もう限界に来ている。人を入れ替えしてしまわなくては、大切な人材は一人も残らないのだろうと思う。
しかし、私はもう、戦意喪失。がむしゃらに突っ走ってきた。もう、忙しくてすべてを犠牲にして仕事に打ち込むしか手段がなかった。「もう、辞めよう・・・・」そうおもっていた。
ふと、自宅でPCを立ち上げる。時間は23時半を回っていた。
「よう!」
声をかけてきたのは、佐々木だった。
あ。。。。こんなTimingで逢えるなんて・・・・
「ひさしぶり!!」
とりとめのない会話が続く。
「顔が見たい!!」
佐々木はWebカメラをONにしてくれた。
「顔見るのひさしぶりだなぁ・・・・
」
「チアキさぁ・・・・カメラ買って来いよぉ・・・俺だって顔みたい」
無性に涙がこぼれた。
「もう。。。仕事で辛くて。ずっと張り詰めてきたから、なんだか、すごく今ホッとして、気がついたら、
私。。ずっと涙も流さずやってきたんだっけって・・・・・もう限界だよ。」
カメラに映る佐々木は、ふと笑顔が消える。入力する手も止まっていた。表情からは、じっと私の打つ文字を見ながら、何があったんだろう?というような表情だった。
「お前は、泣かないとぉ!泣かないとつぶれるぞ。仕事中は泣けないんだから、一人になったとき、吐き出すように泣かないとダメだよ。ガス抜きだよ」
「そうだったね。溜め込んだ証拠だよね」
「泣いてる?」
「・・・・いや、鼻かんでた」(泣いたので鼻をかんだけど)
「そっか。俺もね、みてこれ!」
カメラに佐々木のふくらはぎが写された。よく見ると、ものすごい腫れあがっている。
「どうしたの??」
「訓練中に怪我したんだよ。でも、救助にいってまーーす!」
「医者には見せたの?」
「うん。運動しちゃいけませんって言われた」
「運動しちゃいけないって。。。。
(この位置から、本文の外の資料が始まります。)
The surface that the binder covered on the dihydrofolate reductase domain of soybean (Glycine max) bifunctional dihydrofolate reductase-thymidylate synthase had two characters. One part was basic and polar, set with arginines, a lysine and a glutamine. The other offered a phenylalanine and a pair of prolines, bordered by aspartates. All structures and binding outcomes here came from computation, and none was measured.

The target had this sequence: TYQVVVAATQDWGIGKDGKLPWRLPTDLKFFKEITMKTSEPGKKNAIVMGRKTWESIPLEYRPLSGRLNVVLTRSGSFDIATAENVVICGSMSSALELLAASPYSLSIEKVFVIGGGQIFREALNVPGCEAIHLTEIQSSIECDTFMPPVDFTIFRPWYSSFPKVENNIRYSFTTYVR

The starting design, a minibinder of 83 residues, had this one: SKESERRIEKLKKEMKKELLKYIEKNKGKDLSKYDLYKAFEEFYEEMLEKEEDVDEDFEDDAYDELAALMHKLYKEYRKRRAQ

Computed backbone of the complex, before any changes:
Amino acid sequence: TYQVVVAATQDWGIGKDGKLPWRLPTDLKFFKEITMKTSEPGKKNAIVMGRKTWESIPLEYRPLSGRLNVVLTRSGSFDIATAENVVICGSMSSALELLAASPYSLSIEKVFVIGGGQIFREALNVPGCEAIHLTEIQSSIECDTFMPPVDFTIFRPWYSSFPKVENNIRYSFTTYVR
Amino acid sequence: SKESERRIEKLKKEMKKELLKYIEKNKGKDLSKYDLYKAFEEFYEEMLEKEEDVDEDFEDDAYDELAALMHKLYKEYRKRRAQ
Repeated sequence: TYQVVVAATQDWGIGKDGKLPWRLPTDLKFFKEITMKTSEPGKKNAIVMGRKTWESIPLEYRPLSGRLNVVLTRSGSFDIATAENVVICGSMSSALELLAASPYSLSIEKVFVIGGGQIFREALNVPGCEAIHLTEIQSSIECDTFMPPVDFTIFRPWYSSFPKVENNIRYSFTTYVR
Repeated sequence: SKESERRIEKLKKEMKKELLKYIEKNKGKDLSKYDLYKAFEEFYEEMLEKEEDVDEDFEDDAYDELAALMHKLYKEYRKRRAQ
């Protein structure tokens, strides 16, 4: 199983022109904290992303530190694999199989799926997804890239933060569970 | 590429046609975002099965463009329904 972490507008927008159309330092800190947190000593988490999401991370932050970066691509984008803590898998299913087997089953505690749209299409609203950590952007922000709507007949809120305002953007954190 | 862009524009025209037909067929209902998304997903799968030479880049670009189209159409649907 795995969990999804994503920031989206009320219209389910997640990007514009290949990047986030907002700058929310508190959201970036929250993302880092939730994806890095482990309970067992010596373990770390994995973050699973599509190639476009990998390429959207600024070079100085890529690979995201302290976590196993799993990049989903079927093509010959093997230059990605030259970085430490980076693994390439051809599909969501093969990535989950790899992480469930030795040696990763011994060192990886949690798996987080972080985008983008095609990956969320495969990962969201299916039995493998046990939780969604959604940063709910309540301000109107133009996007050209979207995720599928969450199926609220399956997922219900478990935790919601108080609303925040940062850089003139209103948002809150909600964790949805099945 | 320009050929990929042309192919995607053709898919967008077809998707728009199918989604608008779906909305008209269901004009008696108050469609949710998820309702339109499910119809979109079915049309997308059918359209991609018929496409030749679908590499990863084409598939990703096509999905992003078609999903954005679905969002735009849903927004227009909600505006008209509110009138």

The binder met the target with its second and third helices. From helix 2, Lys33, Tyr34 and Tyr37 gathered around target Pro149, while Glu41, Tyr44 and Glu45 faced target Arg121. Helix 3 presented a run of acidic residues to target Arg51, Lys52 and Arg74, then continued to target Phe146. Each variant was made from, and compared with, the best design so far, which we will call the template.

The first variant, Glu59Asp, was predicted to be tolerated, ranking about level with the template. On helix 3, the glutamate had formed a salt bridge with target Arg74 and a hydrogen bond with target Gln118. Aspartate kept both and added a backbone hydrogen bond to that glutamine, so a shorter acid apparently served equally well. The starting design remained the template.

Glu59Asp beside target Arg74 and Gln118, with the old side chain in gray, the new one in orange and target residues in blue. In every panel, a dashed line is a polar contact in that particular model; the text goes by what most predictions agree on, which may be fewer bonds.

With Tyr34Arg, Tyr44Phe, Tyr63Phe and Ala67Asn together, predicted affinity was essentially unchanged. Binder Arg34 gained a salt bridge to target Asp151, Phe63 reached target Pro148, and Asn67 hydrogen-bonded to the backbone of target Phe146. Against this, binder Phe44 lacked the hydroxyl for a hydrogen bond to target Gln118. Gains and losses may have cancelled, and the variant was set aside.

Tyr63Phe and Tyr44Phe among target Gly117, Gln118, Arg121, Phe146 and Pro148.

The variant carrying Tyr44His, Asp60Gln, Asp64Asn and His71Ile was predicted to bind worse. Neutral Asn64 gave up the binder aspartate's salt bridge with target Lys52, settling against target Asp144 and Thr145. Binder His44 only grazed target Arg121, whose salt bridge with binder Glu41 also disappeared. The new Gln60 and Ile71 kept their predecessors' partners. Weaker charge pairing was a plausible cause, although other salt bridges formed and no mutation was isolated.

仕事柄そうはいかないって知ってて言ってるの?」
「知ってるの。でも、ゆっくりしないと直らないよって言うけど、そうはいかないもんな?」
「そうなんだ。。。。」
「早速、火事あって、建物の中に人がいるって通報受けたから、火消しは他の人がやってるから、俺は、中に入って助けなきゃいけないし、どんな人がいるのかもわかんないからさ、俺より重い人だったらまずいなぁ。。とは思うけど、そんなこと言ってる場合じゃないし。」
「そう。。。痛いのに、、、がんばったね。。。みんな苦しいの耐えてがんばってるんだよな」
「そうだよ。だから、思いつめないで、適当にやりなさい!」
「ありがとう・・・・」
「さぁ、俺も明日は勤務だ。寝るぞ!」
約45分のチャットだった。
すれ違いが多く、月に1回なんてチャットできないけれど、ここで、一言!と思うとき、いつもいいTimingで話ができる。
ありがたかった。暖かさを感じた。
毎回心配しても心配しきれないのが、佐々木の体のこと。
危険な仕事だから、お互いに慎重にやらないと、自分がつぶれるからね・・・・と出会った頃は合言葉だった。
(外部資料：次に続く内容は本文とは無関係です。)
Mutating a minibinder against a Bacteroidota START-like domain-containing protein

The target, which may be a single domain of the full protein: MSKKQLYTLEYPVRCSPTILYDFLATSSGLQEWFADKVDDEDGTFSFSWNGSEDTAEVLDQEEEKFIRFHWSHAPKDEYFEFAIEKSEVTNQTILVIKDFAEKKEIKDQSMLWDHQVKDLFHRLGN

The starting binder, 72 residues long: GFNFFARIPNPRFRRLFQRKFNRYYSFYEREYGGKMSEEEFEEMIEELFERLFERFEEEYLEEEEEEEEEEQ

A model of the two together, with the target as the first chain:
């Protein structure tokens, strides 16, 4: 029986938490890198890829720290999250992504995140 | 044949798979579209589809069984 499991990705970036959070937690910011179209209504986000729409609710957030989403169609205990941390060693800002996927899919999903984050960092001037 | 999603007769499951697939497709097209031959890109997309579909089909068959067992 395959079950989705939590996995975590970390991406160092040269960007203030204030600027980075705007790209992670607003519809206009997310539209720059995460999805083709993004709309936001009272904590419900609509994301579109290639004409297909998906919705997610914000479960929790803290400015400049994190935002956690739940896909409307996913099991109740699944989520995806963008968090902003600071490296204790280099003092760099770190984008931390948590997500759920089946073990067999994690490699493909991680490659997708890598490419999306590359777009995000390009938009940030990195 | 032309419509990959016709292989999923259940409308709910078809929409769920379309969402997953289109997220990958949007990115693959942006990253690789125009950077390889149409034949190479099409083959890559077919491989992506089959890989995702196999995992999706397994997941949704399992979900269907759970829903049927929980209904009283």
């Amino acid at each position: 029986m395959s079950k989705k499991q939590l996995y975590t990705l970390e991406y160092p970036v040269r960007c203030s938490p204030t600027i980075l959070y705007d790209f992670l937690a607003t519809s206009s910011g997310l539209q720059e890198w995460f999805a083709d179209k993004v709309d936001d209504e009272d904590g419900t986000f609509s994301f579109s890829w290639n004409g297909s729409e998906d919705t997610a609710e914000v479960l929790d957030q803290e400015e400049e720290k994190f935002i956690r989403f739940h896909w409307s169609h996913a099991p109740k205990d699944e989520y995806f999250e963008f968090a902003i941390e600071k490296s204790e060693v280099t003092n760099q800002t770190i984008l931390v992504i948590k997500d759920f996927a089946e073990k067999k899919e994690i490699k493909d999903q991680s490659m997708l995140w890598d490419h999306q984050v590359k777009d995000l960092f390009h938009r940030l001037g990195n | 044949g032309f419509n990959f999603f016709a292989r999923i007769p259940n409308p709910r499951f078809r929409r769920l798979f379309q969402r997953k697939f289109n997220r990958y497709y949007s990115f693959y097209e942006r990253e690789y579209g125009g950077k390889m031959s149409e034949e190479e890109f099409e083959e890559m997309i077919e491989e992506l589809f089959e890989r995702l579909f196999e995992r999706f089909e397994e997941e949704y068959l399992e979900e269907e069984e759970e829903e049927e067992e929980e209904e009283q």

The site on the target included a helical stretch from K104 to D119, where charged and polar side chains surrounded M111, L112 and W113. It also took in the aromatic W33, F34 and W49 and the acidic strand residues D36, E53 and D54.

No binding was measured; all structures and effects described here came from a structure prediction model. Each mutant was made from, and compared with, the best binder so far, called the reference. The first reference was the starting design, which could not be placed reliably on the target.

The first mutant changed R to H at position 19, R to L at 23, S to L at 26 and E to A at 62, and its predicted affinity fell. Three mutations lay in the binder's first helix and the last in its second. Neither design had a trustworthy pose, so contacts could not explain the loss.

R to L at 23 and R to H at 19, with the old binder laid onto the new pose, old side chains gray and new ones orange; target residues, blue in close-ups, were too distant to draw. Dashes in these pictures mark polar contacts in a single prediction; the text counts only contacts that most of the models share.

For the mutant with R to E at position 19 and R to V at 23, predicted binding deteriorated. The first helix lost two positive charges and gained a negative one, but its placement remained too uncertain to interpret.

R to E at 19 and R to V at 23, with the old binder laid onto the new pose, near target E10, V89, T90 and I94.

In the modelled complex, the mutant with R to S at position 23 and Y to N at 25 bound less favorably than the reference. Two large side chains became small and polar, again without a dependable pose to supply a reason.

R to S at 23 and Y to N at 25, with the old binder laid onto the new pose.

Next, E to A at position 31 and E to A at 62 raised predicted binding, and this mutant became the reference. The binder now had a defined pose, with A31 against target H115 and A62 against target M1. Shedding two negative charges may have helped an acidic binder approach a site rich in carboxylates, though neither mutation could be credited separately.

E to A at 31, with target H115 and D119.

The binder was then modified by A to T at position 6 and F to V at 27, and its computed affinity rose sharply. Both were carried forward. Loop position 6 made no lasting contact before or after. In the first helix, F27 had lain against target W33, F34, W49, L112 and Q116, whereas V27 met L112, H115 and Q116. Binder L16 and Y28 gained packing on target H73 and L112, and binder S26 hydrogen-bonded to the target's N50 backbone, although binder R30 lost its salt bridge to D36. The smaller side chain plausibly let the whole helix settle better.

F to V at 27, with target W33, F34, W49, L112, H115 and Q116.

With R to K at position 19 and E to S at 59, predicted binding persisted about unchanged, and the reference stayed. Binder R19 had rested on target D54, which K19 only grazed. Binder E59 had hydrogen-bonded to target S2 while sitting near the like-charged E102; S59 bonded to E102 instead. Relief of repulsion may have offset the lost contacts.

振り向けば、まだこうして話をするのが普通になる以前、神戸の震災で、お互い別々の土地で救助活動を行っていたのだ。当然、そのとき、顔を見たのかどうかさえわからないけど、縁あってこうしてつながっている。
つかず離れず、細く長くで、6年目。
どこまで続くのだろうか?と思う関係で気持ちがいい。
早く逢えるといいな・・・・と思いながら。